The findings map Pakistan’s economy as a sparsely connected production network with a small set of service hubs (transport, trade) and core input providers (electricity, petroleum, chemicals) that mediate shock transmission. This structure clarifies how sector-specific disruptions—such as energy price spikes or transport bottlenecks—can quickly percolate across industries (short network diameter, high betweenness in key hubs). The positive association of weighted out-degree with value added suggests that sectors supplying many others (notably services) are tied to higher value creation, whereas reliance on many inputs (high weighted in-degree) correlates with lower value added. Policymakers aiming to maximize economy-wide impacts should consider interventions in sectors with strong forward linkages and high centrality. Enhancing efficiency and resilience in energy and transport can dampen propagation of adverse shocks, stabilize production, and improve export competitiveness. The ego-network analyses further highlight sector-specific pathways: upgrading petroleum refining and petrochemicals could deepen domestic linkages and diversify downstream industrial use; textile sector’s limited domestic integration suggests benefits from strengthening its connections to high-value services and inputs.

The study contributes by applying SNA to Pakistan’s IO table to visually and quantitatively characterize inter-industry linkages, identify influential sectors, and relate network centrality to value added. The production network is sparse and hub-centric: transport and trade have strong forward linkages, while electricity, petroleum, and chemicals are pivotal upstream inputs with high centrality metrics, making the network sensitive to energy and exchange rate shocks. Policy recommendations include: (i) improving efficiency and reliability in electricity, refining, and petrochemical sectors; (ii) implementing a pro-investment refinery policy to expand capacity and upgrade technology, enabling deeper petrochemical value chains; (iii) strengthening transport sector efficiency to reduce economy-wide costs; and (iv) leveraging services’ strong forward linkages to support broad-based growth. Future work could incorporate international trade flows, use more recent and disaggregated IO data, and analyze dynamics over time to capture evolving network structures.

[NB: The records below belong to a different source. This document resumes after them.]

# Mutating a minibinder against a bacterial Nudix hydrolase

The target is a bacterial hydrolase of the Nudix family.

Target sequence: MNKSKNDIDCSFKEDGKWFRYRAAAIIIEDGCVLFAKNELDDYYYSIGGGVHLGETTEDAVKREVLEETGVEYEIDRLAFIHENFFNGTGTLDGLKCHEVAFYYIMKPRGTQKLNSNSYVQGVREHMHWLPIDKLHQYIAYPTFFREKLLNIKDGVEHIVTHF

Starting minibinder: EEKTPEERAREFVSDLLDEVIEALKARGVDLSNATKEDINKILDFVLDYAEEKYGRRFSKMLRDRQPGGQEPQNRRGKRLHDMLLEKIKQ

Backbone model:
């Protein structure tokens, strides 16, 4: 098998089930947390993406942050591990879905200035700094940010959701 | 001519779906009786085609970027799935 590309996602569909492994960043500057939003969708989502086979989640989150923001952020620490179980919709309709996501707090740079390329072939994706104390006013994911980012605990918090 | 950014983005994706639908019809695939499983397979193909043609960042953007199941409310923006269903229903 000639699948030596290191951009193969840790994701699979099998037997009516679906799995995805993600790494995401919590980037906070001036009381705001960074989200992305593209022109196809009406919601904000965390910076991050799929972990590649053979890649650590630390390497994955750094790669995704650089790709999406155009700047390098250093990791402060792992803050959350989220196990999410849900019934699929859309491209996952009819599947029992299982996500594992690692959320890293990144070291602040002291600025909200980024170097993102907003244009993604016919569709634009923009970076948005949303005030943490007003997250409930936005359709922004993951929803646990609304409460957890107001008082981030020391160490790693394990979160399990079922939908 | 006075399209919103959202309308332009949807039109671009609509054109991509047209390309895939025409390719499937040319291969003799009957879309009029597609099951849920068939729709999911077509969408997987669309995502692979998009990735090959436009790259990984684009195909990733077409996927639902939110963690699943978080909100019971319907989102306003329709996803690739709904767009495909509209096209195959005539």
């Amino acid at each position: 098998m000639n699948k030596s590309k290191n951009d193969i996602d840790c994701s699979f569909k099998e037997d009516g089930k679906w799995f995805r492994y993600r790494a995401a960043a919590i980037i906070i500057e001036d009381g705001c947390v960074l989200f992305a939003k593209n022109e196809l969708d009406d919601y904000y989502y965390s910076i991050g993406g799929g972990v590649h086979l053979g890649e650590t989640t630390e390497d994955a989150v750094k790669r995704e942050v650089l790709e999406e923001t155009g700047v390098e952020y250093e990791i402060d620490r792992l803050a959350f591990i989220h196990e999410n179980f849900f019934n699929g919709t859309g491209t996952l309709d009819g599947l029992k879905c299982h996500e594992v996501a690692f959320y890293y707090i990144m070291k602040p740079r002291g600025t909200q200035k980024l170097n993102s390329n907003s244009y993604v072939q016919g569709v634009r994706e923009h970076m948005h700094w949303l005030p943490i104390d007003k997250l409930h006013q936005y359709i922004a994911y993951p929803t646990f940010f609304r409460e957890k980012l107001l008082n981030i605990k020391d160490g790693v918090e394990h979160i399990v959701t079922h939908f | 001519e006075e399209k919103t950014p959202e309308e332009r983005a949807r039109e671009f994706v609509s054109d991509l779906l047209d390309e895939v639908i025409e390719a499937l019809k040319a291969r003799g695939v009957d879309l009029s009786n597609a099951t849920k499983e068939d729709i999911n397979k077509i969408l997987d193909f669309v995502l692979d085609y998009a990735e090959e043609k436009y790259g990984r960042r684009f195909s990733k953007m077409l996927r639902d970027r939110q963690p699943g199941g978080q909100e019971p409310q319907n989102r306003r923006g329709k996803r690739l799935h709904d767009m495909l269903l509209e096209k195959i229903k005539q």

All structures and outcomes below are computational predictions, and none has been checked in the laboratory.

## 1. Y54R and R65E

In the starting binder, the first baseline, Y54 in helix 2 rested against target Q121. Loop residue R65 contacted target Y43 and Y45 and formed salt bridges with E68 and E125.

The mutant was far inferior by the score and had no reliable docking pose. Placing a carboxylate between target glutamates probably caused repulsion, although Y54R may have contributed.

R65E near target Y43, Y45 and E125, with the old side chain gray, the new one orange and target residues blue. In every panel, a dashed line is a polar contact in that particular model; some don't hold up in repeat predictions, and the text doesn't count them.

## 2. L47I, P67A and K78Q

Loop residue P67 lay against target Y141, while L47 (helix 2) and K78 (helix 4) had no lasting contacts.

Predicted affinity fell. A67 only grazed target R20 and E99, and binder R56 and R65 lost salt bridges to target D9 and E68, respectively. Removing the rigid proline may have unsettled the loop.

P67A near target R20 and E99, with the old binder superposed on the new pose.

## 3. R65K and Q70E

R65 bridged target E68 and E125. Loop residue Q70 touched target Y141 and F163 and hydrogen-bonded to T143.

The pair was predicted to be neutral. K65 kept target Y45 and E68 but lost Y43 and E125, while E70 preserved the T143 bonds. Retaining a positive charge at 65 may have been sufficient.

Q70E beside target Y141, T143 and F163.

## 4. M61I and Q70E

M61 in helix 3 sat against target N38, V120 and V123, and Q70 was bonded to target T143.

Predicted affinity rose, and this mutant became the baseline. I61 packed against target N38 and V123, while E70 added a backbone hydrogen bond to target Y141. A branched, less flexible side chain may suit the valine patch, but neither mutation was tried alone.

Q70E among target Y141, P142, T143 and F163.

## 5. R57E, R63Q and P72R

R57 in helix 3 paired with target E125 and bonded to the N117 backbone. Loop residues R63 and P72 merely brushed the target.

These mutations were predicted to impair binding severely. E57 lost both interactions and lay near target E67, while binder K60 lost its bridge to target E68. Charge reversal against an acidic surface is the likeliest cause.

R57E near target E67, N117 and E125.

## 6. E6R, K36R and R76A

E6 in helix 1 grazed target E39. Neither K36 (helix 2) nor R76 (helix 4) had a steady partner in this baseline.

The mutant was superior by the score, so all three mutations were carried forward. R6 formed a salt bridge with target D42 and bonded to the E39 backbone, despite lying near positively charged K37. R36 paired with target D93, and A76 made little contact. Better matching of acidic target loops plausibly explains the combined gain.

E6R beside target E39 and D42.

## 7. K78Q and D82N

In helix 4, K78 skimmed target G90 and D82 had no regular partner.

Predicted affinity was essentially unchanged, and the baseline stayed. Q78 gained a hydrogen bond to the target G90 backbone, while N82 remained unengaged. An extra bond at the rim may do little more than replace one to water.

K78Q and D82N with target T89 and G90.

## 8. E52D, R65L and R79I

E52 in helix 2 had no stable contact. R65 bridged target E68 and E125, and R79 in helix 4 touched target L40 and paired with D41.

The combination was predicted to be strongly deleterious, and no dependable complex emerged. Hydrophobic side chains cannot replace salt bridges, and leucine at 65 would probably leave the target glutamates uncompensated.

- The analysis omits international trade (exports and imports), focusing only on domestic IO linkages; this likely understates linkages for export-oriented sectors like textiles. - Data are from GTAP-9 for 2011 with 57 sectors, which is relatively aggregated and may mask within-sector heterogeneity. - Visualization and some network statistics apply an edge-weight threshold (l_ij < 0.1 removed), potentially excluding weaker but economically relevant ties. - Cross-sectional design limits inference on temporal dynamics, structural changes, and causality.